En los barrios de mi infancia tres palabras sonaban temibles: tuberculosis, inclusa y asilo. Hasta el hambre de la época asustaba menos. El asilo y la inclusa se destinaban a los niños abandonados, o con familias destructuradas, que se diría hoy. Pero también el asilo se reservaba para los ancianos. Los que habían sobrevivido a la guerra y la posguerra entendían como la peor de las desgracias que los llevaran al “Asilo”. “Al asilo no”, gritaban con pavor, y subían el tono de voz para que se escuchara su negativa por los barrios de San Justo o la Bellota. Si los hijos o la familia te internaban en el asilo debías “abandonar toda esperanza”. Aquello era la antesala del infierno, si no el infierno mismo. El asilo suponía el abandono, la soledad, el mal trato, la pérdida de la dignidad humana, la muerte en una desolación absoluta.
Con el progreso, el inicio del estado del bienestar, la organización del Estado en Comunidades Autónomas, la aparición de los trabajadores sociales, los “asilos” antiguos se transformaron en “Residencias”. Y como los nombres definen la realidad, al menos en la imaginación, las residencias para ancianos se asimilaron a lugares de lujo en los que se prestaba a los ancianos la atención que los hijos y las familias no daban o no podían dar. Se configuraban como espacios de convivencia y condiciones de vida inmejorables, atendidos por personal cualificado. Aunque, cuando visitabas a un familiar o alguien conocido, tan idílica imaginación no se ajustaba a la realidad. La gran mayoría de los residentes estaban en sillas de ruedas. ¿Por qué tantos?, pregunté. Alguien contestó: para que resulten más controlables. Todos juntos y con dificultades de movimiento exigen menos empleados. Por las mañanas, tras el desayuno, les aglomeran en una sala grande con una tele pequeña y con unos programas que a nadie interesa y otros ni ven. Así pasan las horas hasta el turno de la comida. Durante la tarde se repite idéntico ritual, a la espera de la cena y acostarse pronto, que los trabajadores de tarde tienen que marcharse a casa. Con estas rutinas transcurren los días, las semanas, los meses, los años de los ancianos en la residencias. Y con esa acumulación diaria cualquier cosa es posible. Imagínense un virus.

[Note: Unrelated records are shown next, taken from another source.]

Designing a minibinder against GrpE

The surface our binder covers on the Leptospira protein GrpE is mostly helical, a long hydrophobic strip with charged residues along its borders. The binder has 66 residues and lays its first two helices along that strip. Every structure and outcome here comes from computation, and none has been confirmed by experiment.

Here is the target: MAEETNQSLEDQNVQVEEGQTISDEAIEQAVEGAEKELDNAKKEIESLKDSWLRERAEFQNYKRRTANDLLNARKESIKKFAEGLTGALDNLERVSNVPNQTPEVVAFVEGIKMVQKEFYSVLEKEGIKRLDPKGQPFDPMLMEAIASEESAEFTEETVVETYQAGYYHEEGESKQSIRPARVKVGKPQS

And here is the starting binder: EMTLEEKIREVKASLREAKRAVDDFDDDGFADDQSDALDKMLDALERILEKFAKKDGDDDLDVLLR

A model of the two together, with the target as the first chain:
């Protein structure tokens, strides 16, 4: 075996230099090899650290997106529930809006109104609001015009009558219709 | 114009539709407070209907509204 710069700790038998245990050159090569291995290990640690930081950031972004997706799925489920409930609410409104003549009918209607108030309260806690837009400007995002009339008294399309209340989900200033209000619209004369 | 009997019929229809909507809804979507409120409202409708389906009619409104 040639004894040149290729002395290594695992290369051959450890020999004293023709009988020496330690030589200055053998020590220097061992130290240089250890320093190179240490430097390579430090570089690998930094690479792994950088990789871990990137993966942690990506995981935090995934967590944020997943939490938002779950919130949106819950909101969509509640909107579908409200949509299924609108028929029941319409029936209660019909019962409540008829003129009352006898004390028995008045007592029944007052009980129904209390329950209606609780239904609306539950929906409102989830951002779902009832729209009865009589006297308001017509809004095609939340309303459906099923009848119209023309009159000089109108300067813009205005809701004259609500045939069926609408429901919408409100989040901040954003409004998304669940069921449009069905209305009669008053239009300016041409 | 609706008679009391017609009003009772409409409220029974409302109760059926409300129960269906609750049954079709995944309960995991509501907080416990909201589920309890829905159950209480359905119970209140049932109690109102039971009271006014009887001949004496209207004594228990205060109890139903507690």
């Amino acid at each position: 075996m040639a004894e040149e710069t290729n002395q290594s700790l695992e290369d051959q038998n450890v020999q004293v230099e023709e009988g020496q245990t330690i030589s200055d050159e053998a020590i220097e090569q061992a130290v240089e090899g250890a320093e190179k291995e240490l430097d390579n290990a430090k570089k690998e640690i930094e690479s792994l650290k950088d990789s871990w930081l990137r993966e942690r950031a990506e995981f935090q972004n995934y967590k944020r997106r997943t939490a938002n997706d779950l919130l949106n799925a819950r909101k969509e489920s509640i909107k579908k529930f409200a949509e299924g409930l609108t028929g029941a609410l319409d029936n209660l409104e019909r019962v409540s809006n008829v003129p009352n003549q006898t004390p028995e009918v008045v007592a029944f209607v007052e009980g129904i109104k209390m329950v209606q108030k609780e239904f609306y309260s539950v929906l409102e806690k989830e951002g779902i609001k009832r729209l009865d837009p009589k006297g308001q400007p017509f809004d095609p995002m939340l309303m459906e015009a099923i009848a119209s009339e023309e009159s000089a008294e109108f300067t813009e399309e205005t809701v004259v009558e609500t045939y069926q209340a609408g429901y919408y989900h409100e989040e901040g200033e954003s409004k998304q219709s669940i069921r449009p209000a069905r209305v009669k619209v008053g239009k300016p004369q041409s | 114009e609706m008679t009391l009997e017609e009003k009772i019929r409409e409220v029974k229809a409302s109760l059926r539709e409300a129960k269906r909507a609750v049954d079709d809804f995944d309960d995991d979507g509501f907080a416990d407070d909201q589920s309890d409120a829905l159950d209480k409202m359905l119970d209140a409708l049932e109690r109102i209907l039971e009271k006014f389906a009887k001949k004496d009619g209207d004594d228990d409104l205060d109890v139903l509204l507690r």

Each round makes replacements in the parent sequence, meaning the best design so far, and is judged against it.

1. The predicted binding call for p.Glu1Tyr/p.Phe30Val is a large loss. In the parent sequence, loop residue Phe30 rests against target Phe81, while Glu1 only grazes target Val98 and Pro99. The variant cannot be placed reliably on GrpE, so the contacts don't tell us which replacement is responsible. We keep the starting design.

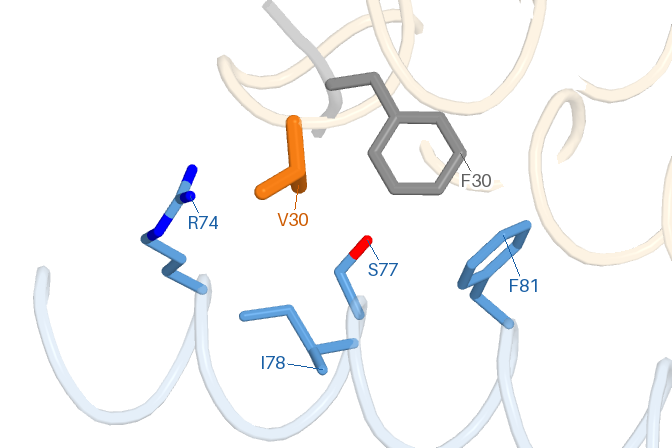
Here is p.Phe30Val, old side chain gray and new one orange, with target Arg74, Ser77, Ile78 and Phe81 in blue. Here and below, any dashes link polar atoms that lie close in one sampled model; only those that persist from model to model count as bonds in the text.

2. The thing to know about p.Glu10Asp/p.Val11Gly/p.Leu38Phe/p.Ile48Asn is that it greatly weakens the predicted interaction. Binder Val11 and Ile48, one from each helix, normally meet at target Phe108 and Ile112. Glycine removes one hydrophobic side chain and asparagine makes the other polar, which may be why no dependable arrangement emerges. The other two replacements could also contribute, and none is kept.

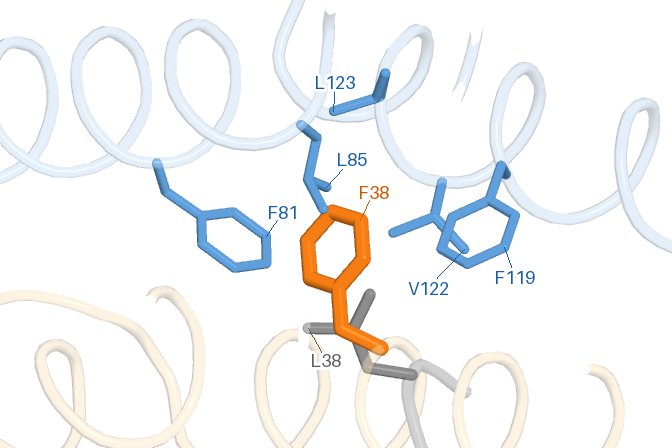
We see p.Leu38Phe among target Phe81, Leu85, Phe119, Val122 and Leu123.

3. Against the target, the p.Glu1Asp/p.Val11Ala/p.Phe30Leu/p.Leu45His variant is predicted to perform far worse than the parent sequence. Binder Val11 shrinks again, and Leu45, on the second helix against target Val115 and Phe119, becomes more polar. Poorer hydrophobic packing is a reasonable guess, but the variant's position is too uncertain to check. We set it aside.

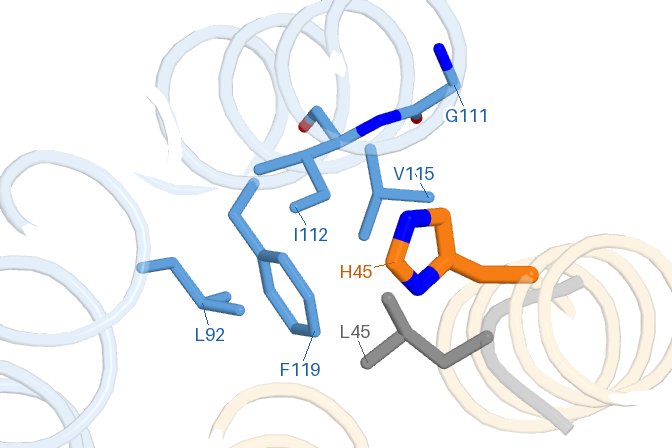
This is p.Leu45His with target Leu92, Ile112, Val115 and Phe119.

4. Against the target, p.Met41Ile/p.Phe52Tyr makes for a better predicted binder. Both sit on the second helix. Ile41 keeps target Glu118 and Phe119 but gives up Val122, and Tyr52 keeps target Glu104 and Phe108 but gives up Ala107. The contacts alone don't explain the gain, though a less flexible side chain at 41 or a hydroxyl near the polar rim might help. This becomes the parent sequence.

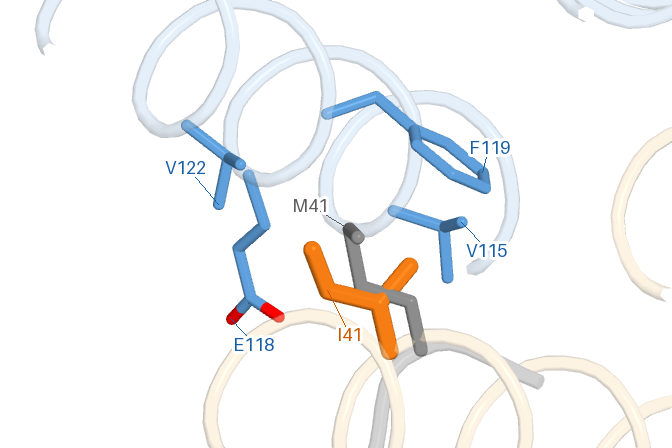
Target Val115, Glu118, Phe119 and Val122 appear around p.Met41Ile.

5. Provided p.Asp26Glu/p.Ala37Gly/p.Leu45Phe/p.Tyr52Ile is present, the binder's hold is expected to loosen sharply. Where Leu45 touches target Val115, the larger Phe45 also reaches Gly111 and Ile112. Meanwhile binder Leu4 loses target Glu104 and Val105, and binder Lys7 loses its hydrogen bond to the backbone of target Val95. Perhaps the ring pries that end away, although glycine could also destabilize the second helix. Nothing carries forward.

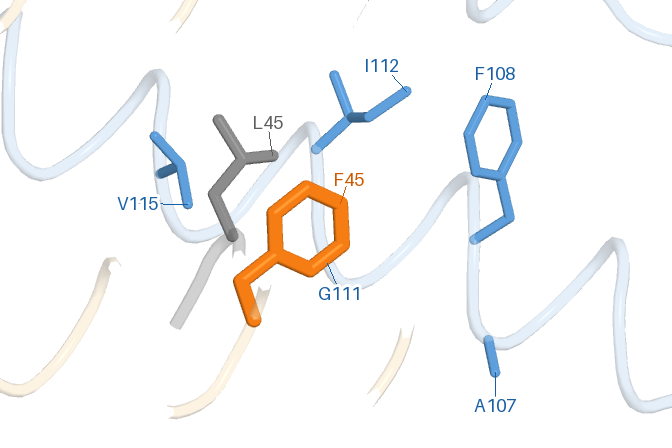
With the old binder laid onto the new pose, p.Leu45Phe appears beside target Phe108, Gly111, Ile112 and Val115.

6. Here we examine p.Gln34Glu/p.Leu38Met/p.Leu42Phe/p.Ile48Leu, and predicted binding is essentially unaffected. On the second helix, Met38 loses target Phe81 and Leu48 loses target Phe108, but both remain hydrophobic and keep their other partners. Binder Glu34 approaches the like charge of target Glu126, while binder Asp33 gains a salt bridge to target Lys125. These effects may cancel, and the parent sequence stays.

Y en estas estábamos, autoengañandonos en la creencia optimista de que las Residencias no eran los antiguos asilos con maquillaje moderno. Entonces llegó el virus y descubrió el armazón de intereses económicos, burocracias ineficientes, arquitecturas inadecuadas, falta de personal y otras indignidades. El virus nos ha retrotraído al asilo antiguo. Solo que con modelos de gestión de empresa. Unos eran de titularidad pública, otros de titularidad privada, pero concertada con la administración – lo que supone aportaciones de dinero público – y otras totalmente privada, pero muy caras. Las residencias, descubrimos, se habían organizado como negocios, ni siquiera como caridad, y los negocios cifran su objetivo en ganar dinero. Cuanto más, mejor. No repetiré lo que ya se ha contado o hemos visto. En cualquier caso nada que se parezca a la dignidad humana. No reproduciré el número de muertos, ni los efectos de los confinamientos feroces. Un virus pandemico ha acelerado la necesidad de revisar, de arriba abajo, los edificios que se han construido en tiempos recientes, tanto en sus estructuras arquitectónicas como la calidad de los servicios que prestan. Hay que innovar en los principios por los que se rigen estos centros. Las residencias son lugares para vivir o se convierten en almacenes para morir. Es preciso cambiar los modelos y concepción de la residencias de ancianos para que no sean como los asilos antiguos.